# Thread: statistics: probability question

1. ## statistics: probability question

A company is interested in investing in companies in Hong Kong. They have access to a large data set on the rate of return on assets (expressed as a percentage) for a large number of companies operating in Hong Kong and have noticed that the data are normally distributed with mean = 9 and Standard deviation = 21

Explain how the company could use the information above to assess the probability of a company having a rate of return above or below a given figure.

2. Originally Posted by dan0408
A company is interested in investing in companies in Hong Kong.

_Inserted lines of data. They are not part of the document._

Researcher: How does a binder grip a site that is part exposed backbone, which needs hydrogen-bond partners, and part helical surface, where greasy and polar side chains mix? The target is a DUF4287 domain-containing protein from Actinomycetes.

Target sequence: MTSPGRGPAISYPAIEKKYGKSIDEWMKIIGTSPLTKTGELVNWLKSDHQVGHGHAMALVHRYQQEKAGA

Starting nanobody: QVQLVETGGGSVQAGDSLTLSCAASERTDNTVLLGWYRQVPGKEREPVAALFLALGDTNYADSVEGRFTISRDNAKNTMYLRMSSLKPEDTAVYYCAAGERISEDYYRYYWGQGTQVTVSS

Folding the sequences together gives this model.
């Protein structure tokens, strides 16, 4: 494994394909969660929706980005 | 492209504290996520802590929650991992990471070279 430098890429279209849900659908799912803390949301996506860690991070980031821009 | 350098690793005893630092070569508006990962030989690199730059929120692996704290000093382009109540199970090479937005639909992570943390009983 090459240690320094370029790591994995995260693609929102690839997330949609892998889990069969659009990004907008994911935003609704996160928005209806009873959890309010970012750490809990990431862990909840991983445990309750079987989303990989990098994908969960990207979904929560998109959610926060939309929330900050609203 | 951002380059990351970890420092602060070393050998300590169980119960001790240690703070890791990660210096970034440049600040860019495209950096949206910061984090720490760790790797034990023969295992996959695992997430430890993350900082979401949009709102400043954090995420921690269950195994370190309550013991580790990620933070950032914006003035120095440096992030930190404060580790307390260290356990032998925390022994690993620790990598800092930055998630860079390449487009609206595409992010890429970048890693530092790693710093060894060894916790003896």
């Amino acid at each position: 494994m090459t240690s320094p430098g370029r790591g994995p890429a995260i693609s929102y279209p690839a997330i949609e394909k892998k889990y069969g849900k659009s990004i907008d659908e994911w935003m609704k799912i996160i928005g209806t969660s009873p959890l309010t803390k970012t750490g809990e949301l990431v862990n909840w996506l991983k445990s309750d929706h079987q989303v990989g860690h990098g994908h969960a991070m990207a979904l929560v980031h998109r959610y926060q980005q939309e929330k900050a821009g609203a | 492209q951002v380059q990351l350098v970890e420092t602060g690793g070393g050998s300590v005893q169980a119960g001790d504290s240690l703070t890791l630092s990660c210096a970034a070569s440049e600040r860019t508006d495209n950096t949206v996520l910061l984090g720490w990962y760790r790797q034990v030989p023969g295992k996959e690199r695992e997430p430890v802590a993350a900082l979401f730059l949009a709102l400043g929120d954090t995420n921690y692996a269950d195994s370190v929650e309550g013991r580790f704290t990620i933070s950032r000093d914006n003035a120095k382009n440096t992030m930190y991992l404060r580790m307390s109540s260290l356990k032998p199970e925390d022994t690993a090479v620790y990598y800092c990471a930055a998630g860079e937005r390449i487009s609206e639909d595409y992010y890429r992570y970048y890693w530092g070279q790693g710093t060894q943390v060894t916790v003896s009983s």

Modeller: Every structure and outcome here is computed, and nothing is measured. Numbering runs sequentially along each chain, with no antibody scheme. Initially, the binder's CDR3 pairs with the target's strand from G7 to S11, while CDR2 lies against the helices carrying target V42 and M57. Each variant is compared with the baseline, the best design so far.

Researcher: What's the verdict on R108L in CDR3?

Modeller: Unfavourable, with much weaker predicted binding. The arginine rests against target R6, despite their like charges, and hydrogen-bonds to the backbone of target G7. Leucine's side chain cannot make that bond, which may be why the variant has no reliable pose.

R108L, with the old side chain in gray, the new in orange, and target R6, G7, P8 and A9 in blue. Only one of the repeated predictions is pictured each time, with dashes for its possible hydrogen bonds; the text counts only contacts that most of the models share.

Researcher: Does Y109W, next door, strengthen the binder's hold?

They have access to a large data set on the rate of return on assets (expressed as a percentage) for a large number of companies operating in Hong Kong and have noticed that the data are normally distributed with mean = 9 and Standard deviation = 21

Explain how the company could use the information above to assess the probability of a company having a rate of return above or below a given figure.
$\displaystyle \cdots -3\sigma-\mu=-54, \ -2\sigma-\mu=-33, \ -\sigma-\mu=-12, \ \mu=9, \ \sigma+\mu=30, \ 2\sigma+\mu=51, \ 3\sigma+\mu=72\cdots$

Since it is normal distributed, what percent falls between $\displaystyle \pm\sigma, \ \pm 2\sigma, \ \pm 3\sigma\text{?}$

3. Do you know the (68-95-99.7)% rule?

4. nope i do not know that rule

5. Its the answer to the question in post #2. Can you link the ideas?

6. More generally, if the desired rate of return is x, calculate the "standard variable" $\displaystyle z= \frac{x- 9}{21}$ and look up the probability in a table of the standard normal distribution. A good one is at Standard Normal Table.